TASK PROMPT:
These records contain pictures, which must be left out; copy exactly the lines from the one with "The replacement G100→R" up to and including the one with "Predicted complex (target, then".

DATA SUPPLIED:

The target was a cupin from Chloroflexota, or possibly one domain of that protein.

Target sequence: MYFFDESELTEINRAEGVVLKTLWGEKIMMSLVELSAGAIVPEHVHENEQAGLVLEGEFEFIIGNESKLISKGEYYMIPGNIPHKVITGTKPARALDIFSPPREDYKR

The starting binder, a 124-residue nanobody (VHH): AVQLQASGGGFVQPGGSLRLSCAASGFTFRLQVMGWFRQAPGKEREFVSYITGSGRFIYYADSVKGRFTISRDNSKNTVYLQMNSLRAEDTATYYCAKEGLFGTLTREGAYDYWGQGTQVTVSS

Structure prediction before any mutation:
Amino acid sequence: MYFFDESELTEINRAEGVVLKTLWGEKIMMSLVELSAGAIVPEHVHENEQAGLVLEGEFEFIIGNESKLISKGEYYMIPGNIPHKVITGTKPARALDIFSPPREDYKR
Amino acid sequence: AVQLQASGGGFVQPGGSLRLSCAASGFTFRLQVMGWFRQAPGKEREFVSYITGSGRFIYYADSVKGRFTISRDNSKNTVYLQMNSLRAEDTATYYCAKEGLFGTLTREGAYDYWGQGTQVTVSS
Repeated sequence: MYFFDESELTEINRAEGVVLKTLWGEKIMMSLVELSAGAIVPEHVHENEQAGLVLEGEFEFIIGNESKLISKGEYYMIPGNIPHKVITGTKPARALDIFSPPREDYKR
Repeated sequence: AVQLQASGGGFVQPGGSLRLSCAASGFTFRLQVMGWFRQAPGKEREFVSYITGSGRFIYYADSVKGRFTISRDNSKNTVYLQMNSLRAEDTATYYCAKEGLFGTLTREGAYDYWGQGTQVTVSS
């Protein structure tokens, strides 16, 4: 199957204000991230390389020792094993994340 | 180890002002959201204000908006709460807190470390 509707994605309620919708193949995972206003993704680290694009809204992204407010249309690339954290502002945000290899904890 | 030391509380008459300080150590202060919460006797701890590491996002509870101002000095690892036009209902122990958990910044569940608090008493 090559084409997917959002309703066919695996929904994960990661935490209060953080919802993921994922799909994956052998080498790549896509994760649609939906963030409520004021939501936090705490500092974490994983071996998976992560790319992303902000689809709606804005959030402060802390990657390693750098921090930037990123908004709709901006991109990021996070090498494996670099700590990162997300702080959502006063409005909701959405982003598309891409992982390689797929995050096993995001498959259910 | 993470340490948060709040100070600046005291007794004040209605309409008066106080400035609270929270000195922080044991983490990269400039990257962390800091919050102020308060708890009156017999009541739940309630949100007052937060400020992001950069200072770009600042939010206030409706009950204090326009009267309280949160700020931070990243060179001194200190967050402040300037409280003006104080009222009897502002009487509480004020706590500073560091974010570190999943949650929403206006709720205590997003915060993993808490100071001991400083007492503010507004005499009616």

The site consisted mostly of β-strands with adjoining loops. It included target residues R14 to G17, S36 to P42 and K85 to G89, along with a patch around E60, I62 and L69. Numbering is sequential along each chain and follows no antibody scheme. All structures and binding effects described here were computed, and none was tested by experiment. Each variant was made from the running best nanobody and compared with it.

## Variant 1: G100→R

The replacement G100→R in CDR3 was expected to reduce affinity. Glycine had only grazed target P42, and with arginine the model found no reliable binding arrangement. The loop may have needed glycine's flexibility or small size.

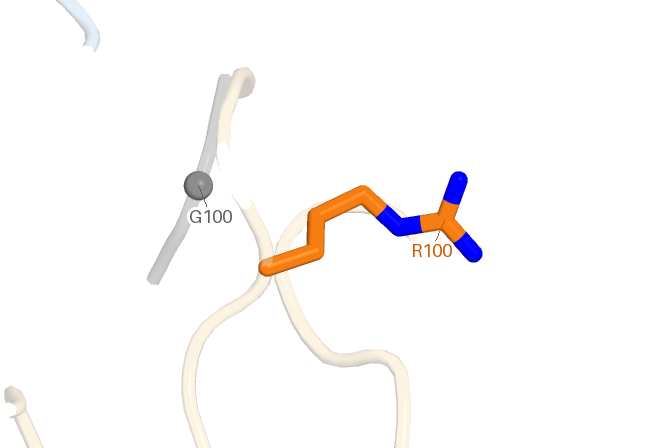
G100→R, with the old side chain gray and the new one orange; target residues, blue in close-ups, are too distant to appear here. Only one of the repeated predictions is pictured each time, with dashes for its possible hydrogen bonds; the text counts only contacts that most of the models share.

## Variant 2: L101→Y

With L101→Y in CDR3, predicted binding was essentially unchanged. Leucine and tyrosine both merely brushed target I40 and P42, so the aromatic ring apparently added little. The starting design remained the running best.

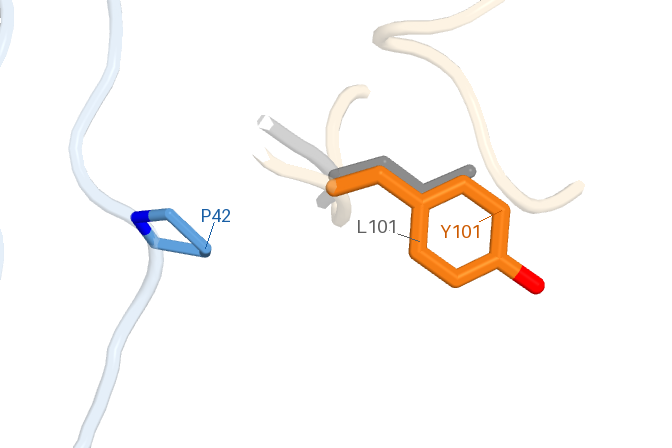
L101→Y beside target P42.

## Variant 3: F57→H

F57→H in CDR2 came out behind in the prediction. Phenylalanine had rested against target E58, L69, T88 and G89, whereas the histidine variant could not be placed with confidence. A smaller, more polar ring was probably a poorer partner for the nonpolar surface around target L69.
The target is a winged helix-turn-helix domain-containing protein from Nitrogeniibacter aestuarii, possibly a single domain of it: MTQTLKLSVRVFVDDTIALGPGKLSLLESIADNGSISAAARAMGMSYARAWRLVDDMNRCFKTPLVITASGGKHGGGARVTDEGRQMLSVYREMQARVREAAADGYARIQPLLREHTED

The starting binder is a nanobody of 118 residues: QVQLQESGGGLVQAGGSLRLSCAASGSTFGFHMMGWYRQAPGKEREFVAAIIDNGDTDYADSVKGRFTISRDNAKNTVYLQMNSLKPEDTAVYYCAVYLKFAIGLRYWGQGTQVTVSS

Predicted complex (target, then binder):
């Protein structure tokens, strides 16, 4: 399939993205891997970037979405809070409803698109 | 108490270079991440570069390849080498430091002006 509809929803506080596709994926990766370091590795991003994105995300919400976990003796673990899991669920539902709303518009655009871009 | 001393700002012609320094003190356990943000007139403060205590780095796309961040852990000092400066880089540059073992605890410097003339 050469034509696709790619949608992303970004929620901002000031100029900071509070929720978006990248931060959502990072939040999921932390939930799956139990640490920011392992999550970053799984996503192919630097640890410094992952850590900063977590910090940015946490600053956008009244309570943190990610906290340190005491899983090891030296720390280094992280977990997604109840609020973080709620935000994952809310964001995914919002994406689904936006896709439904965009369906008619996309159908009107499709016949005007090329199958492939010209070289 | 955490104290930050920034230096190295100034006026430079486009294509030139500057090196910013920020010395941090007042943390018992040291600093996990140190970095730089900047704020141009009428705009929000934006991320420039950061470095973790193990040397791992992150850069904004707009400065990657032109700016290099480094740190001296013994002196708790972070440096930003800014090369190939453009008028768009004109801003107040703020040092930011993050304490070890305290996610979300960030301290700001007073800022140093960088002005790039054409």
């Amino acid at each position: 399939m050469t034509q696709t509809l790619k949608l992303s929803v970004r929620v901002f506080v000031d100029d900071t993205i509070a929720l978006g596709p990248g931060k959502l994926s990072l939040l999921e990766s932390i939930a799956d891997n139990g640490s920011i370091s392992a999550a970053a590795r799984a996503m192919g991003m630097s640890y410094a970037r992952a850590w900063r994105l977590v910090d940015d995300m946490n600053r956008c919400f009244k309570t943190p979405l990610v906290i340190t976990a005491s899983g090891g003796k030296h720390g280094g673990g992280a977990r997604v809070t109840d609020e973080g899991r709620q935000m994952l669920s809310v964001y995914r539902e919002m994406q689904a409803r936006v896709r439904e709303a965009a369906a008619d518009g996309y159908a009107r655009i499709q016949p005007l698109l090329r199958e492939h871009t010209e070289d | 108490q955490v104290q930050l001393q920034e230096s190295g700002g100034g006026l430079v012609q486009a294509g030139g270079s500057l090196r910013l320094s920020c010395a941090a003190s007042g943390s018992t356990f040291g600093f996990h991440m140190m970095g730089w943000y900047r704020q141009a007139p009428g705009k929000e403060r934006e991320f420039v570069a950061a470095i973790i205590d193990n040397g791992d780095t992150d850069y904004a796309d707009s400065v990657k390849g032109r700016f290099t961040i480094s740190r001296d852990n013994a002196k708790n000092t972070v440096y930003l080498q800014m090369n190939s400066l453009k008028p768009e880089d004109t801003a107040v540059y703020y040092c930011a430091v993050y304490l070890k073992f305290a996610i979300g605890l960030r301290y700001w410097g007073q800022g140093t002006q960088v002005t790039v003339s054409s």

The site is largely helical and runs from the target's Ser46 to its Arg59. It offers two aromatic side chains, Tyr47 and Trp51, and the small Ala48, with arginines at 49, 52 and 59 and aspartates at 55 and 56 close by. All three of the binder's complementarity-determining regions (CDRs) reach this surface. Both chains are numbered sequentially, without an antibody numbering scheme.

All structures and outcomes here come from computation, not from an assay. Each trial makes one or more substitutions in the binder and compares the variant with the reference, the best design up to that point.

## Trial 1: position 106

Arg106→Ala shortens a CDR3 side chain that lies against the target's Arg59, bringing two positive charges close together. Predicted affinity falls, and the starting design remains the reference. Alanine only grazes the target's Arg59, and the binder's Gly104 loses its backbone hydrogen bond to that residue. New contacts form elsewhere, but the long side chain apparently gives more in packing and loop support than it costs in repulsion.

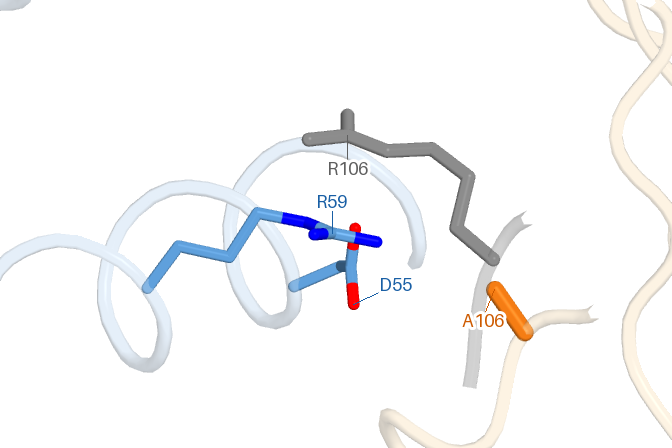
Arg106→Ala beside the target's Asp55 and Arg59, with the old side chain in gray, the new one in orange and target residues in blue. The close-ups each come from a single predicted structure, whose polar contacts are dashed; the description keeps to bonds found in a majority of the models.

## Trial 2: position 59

RESULT OF THIS TASK:
The replacement G100→R in CDR3 was expected to reduce affinity. Glycine had only grazed target P42, and with arginine the model found no reliable binding arrangement. The loop may have needed glycine's flexibility or small size.

G100→R, with the old side chain gray and the new one orange; target residues, blue in close-ups, are too distant to appear here. Only one of the repeated predictions is pictured each time, with dashes for its possible hydrogen bonds; the text counts only contacts that most of the models share.

## Variant 2: L101→Y

With L101→Y in CDR3, predicted binding was essentially unchanged. Leucine and tyrosine both merely brushed target I40 and P42, so the aromatic ring apparently added little. The starting design remained the running best.

L101→Y beside target P42.

## Variant 3: F57→H

F57→H in CDR2 came out behind in the prediction. Phenylalanine had rested against target E58, L69, T88 and G89, whereas the histidine variant could not be placed with confidence. A smaller, more polar ring was probably a poorer partner for the nonpolar surface around target L69.
The target is a winged helix-turn-helix domain-containing protein from Nitrogeniibacter aestuarii, possibly a single domain of it: MTQTLKLSVRVFVDDTIALGPGKLSLLESIADNGSISAAARAMGMSYARAWRLVDDMNRCFKTPLVITASGGKHGGGARVTDEGRQMLSVYREMQARVREAAADGYARIQPLLREHTED

The starting binder is a nanobody of 118 residues: QVQLQESGGGLVQAGGSLRLSCAASGSTFGFHMMGWYRQAPGKEREFVAAIIDNGDTDYADSVKGRFTISRDNAKNTVYLQMNSLKPEDTAVYYCAVYLKFAIGLRYWGQGTQVTVSS

Predicted complex (target, then binder):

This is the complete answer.